I don't think buying shares (a form of gambling) is the same as buying products and services.
Companies make "sale pitch" to potential investors (I mean what company doesn't say what the investors want to hear?), and it should be the potential investors to analysis to decide for themselves where they should place their bet and if what the companies claim has any ground. Statements on what a company claims they could do do not have tangible way of measuring, unless figures and numbers are included in their claims alongside it.
So unless Nvidia explicitly promised their investors that they 100% guarantee profit and 0% chance of losing money, I don't think the investors really have anyone to blame, but their own poor judgement. Investors want compensation when they lose money, but what about the time they gotten more money or hit higher target than originally promised? May be companies should get to keep the excessive profit and not have to give to shareholders when that happens then?
The saying of "don't put all the eggs into one basket" exist for a reason, with the realistic expectation of the outcome of "you win some, you lose some", with the hope of the wins outweighing the losses. If every time a company loses money and they get sued by the investors because they don't do as well as they had hope for, then how is a company going to survive or get better when they have parasites trying to feed off their flesh when they are fighting to recover from injuries?
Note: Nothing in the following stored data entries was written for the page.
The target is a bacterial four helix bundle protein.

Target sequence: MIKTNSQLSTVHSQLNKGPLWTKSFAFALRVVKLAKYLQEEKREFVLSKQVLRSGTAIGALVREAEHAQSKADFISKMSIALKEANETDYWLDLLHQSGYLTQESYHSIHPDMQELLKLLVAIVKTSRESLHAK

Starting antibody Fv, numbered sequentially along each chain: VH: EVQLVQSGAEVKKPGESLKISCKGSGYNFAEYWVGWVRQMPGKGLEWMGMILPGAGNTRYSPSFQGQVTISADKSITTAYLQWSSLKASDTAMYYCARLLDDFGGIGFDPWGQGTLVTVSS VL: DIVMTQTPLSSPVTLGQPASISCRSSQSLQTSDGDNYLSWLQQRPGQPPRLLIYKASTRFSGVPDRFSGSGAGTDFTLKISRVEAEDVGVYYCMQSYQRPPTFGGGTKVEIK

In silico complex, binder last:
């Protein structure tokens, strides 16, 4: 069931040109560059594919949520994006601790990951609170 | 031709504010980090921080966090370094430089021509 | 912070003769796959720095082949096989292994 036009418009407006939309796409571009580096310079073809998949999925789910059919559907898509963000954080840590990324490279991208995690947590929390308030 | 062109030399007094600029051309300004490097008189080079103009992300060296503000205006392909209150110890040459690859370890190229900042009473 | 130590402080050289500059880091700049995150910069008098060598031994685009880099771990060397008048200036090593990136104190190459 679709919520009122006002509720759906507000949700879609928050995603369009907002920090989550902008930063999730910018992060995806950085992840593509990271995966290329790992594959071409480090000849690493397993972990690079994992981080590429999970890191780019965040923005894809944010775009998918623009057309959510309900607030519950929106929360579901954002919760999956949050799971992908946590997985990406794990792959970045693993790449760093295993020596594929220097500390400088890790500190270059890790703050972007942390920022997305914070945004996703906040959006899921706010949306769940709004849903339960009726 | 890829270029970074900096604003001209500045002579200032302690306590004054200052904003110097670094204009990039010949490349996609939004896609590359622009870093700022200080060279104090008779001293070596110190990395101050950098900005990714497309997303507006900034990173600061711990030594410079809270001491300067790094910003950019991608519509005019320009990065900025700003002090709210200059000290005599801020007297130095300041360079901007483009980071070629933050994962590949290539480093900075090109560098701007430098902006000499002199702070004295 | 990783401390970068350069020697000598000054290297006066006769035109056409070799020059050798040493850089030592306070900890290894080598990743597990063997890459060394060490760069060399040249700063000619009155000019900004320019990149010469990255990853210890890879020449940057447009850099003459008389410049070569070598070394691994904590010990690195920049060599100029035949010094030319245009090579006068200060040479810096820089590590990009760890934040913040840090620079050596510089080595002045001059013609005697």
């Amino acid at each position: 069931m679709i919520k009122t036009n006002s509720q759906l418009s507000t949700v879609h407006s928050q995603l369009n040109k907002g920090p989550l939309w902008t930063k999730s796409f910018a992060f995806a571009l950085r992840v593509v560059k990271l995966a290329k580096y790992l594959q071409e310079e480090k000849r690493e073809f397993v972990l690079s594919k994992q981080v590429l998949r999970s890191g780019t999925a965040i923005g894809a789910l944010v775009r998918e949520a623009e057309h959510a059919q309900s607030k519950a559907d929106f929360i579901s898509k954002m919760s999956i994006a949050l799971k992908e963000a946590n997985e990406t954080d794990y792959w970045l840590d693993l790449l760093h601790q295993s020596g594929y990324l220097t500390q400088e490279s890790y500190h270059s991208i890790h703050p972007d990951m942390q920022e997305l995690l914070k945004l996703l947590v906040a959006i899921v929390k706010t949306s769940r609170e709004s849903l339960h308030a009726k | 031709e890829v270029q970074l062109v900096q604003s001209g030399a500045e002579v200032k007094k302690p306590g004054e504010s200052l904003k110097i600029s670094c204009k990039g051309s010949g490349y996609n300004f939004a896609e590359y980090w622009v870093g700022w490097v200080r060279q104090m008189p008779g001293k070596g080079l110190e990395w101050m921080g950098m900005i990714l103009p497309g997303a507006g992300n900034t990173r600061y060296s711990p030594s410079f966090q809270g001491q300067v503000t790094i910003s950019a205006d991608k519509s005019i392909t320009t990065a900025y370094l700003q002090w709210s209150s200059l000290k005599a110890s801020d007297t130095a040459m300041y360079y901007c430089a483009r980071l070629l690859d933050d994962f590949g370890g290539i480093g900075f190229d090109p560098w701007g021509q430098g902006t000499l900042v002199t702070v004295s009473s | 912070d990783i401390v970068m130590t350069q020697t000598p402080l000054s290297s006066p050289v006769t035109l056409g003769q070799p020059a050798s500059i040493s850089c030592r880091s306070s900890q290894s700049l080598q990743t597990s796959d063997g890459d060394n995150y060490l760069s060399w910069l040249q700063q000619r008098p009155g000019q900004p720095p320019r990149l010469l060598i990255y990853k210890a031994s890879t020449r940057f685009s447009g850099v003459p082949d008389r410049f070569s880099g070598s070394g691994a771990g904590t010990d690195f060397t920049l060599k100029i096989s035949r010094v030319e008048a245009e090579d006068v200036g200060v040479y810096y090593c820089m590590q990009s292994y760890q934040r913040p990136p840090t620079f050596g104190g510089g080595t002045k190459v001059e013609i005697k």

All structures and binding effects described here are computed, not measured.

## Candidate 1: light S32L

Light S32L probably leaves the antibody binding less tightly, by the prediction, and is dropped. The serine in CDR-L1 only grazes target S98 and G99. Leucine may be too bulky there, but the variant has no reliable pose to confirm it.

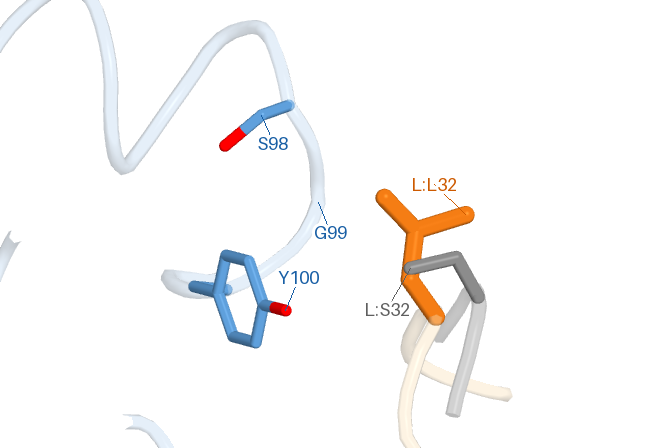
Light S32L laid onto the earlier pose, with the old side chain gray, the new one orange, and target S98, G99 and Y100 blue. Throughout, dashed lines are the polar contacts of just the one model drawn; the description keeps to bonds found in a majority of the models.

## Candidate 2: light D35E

Not defending Nvidia in anyway, but I think the sense of entitlement coming from investors in the stock market these days is just ridiculous. Investments back in the days is a form of gamble and everyone know the scores, but nowadays it seem that people don't want to take responsibility for their own poor judgement and just see the stock market as a guaranteed money-growing farm. Hell, even for a farm there's no guarantee that it will do well and grow indefinitely every year, and there's good year and bad year affected by various factors.